# Different way to do Algebra

1. Jun 23, 2012

### livindesert

Is their a different way to solve basic polynomials without the F.O.I.L. method?

2. Jun 23, 2012

### Muphrid

You mean to multiply polynomials? Well, the order of the terms isn't important, but you need all the relevant terms.

This is like asking if there's a different way to mutiply 27 x 68. In the end, you're sill going to get four terms: 1200 + 160 + 420 + 56. That we're generally taught to start with the last (56) and to carry (adding incrementally instead of getting four separate terms) doesn't change the fundamental nature of the process.

3. Jun 23, 2012

### Ratch

livindesert,

What does F.O.I.L. mean?

Ratch

4. Jun 23, 2012

### Number Nine

"First, outer, inner, last", I assume, referring to the process of multiplying two binomials.

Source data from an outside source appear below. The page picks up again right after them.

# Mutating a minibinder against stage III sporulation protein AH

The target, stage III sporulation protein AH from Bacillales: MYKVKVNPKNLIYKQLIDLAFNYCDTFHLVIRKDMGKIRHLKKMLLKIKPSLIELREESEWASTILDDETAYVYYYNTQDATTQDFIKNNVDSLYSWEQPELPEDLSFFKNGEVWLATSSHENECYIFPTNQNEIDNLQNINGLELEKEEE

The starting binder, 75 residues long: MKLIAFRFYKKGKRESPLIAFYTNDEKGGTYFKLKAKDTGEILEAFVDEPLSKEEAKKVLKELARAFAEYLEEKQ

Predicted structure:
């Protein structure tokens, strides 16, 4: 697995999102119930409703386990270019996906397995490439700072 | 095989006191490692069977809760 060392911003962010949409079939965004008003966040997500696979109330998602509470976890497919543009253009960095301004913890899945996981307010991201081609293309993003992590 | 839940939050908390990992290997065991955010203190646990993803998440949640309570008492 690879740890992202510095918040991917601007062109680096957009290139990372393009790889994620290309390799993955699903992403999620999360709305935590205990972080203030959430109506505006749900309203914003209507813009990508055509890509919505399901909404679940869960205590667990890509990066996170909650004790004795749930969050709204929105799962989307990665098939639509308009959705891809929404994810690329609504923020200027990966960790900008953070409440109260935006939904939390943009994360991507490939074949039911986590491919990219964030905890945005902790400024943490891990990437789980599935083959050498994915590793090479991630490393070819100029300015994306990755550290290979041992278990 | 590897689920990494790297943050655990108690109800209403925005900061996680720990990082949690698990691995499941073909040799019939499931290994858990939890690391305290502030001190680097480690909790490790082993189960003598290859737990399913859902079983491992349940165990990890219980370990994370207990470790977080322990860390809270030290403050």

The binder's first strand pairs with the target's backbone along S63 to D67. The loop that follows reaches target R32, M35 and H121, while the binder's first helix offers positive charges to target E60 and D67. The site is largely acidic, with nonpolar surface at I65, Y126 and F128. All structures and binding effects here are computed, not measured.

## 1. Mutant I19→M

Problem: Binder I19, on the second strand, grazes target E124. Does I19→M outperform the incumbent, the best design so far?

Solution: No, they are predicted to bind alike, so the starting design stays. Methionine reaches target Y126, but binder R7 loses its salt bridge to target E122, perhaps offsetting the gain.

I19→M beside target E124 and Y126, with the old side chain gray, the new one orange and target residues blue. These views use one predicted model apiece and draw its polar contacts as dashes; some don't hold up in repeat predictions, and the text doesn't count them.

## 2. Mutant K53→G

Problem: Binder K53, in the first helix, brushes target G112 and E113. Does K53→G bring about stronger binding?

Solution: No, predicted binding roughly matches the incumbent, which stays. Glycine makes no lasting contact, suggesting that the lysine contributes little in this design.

Fun(ny) fact: One of my abstract algebra professors (discussing polynomials as a unique factorization domain) once threatened physical harm on a student who mentioned "FOIL" in class.

5. Jun 24, 2012

### HallsofIvy

The general rule is, when you are multiplying sums, each term of the first sum must multiply each term of the second and then added.

In particular, if both sums have two members, (ax+ b)(cx+ d), The "ax" must multiply both "cx" and "d" giving $acx^2$ and $adx$. The "b" must multiply both "cx" and "d" giving $bcx$ and $bd$. Adding those, $(ax+ b)(cx+ d)= acx^2+ adx+ bcx+ bd= acx^2+ (ad+ bc)x+ bd$.

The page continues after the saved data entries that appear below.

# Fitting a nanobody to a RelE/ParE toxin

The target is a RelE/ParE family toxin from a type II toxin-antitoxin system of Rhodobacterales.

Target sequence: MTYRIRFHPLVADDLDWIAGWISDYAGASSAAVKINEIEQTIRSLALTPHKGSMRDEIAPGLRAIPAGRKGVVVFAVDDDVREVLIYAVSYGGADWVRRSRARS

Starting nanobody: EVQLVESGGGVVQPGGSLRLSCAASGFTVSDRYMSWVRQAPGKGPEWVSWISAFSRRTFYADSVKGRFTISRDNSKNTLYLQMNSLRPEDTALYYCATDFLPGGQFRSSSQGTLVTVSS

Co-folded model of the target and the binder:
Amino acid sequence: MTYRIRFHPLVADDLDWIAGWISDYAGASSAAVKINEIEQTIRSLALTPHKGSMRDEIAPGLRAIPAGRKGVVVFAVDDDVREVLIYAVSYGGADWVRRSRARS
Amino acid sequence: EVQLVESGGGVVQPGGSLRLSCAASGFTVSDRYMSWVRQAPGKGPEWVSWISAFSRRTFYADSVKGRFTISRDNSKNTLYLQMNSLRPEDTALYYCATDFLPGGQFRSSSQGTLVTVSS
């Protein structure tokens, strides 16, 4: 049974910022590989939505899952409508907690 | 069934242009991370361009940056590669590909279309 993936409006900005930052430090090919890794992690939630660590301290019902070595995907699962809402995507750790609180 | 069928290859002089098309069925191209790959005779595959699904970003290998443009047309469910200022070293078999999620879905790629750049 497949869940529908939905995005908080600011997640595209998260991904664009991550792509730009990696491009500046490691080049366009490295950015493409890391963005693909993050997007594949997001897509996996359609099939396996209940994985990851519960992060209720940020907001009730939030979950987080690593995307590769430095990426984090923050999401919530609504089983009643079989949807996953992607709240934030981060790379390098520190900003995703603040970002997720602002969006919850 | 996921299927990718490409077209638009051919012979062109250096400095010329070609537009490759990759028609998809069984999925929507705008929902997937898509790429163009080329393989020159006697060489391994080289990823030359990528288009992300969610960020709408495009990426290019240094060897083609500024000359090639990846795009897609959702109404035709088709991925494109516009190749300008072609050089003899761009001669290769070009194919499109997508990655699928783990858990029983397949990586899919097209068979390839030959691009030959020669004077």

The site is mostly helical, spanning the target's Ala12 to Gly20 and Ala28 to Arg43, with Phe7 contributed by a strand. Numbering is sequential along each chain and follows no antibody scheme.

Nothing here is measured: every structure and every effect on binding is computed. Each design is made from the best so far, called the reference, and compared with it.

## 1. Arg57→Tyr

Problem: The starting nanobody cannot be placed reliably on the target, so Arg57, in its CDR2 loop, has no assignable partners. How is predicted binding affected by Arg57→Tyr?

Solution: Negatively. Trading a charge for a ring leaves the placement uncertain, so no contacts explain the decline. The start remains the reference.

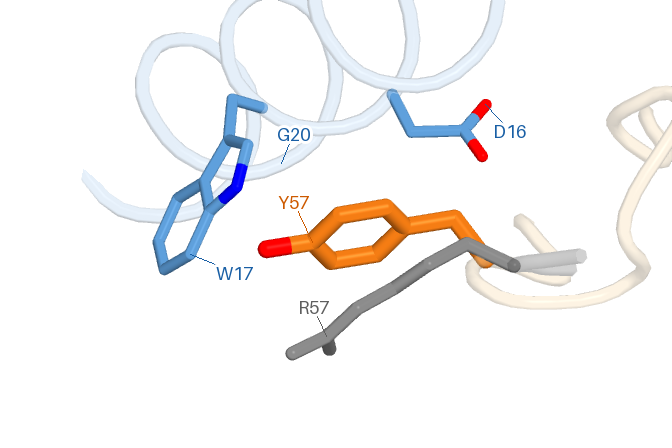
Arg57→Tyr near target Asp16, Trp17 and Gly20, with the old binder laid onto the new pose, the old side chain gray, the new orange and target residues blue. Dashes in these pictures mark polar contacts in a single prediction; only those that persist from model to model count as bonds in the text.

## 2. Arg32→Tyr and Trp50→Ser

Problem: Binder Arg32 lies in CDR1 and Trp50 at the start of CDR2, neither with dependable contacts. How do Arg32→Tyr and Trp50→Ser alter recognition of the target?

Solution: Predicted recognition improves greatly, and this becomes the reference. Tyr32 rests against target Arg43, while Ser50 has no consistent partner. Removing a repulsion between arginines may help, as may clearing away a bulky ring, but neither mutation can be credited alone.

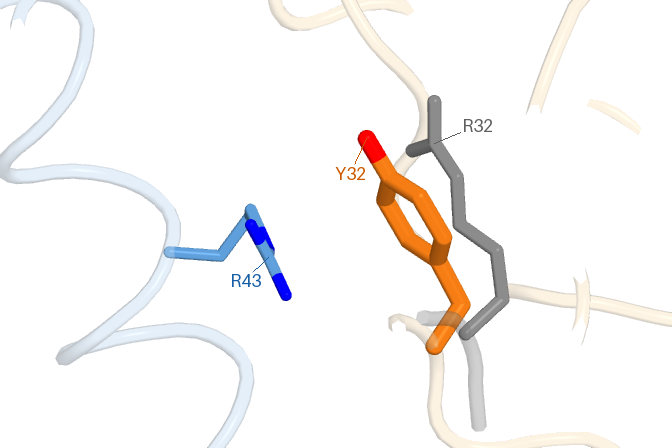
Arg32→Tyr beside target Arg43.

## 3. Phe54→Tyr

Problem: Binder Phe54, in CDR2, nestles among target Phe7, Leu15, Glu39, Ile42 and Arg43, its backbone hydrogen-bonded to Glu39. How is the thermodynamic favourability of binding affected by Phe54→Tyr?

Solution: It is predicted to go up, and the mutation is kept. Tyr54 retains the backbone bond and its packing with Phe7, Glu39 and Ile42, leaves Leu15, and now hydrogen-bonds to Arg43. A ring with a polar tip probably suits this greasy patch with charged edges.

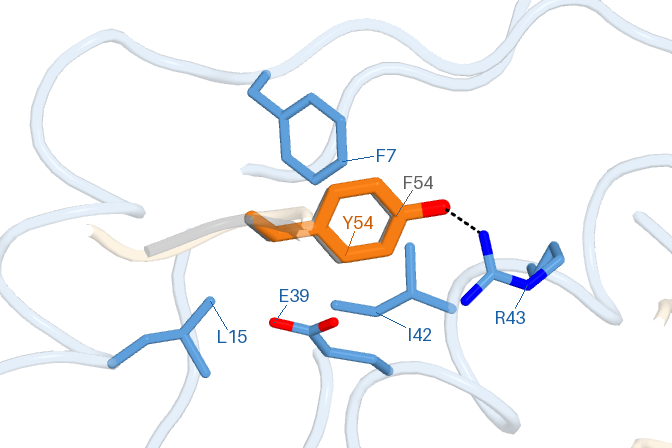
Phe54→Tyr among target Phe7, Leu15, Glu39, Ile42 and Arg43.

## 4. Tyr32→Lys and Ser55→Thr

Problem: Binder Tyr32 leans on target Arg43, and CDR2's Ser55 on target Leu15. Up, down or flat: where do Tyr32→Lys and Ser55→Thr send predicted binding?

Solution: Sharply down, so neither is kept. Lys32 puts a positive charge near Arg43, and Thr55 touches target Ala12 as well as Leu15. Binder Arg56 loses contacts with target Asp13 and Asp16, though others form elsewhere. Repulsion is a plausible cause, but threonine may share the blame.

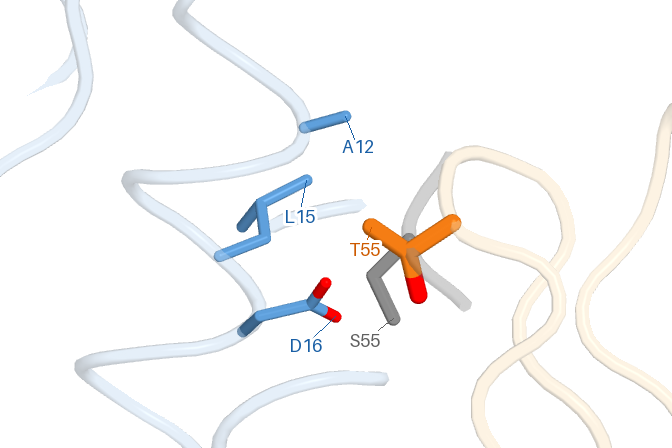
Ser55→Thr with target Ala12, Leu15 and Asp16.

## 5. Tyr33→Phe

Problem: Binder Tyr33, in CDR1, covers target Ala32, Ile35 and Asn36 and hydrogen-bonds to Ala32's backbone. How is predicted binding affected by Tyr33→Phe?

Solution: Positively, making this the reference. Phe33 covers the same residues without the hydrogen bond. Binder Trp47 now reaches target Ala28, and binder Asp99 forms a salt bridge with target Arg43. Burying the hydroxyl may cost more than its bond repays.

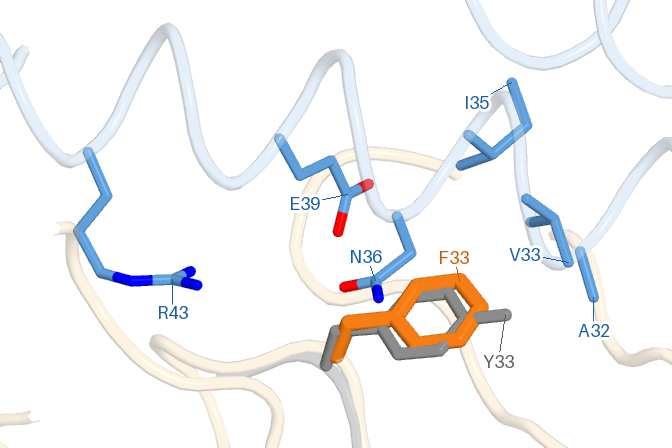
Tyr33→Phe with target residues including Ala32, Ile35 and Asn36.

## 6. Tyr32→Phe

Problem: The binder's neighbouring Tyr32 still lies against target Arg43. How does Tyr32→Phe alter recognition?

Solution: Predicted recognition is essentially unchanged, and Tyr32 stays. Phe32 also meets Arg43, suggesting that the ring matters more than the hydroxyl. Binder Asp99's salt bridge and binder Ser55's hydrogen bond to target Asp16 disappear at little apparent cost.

"FOIL" just makes sure all of those four multiplications are done. If we have two sums each with three terms, say (ax+ by+ c)(dx+ ey+ f), "each term in the first sum multiplies each term in the second sum", gives $adx^2+ aexy+ afx+ bdxy+ bey^2+ bfy+ cdx+ cdy+ cf= adx^2+ (ae+ bd)xy+ bey^2+ (af+ cd)x+ (bf+ cd)y+ cf$

6. Jun 24, 2012

### Millennial

In general, multiplying polynomials follow directly from the distributive property of multiplication, that is, $a(b+c)=ab+ac$. This follows from the definition of multiplication. Now, we apply it to an arbitrary product of polynomials as follows. Let's say we have $(2a+b)(3c+2d)$. What we do is to apply the rule once to get $2a(3c+2d)+b(3c+2d)$ and then apply it once more on each of the terms to get $6ac+4ad+3bc+2bd$. This concept can be generalized to more terms in polynomials and more polynomials as well.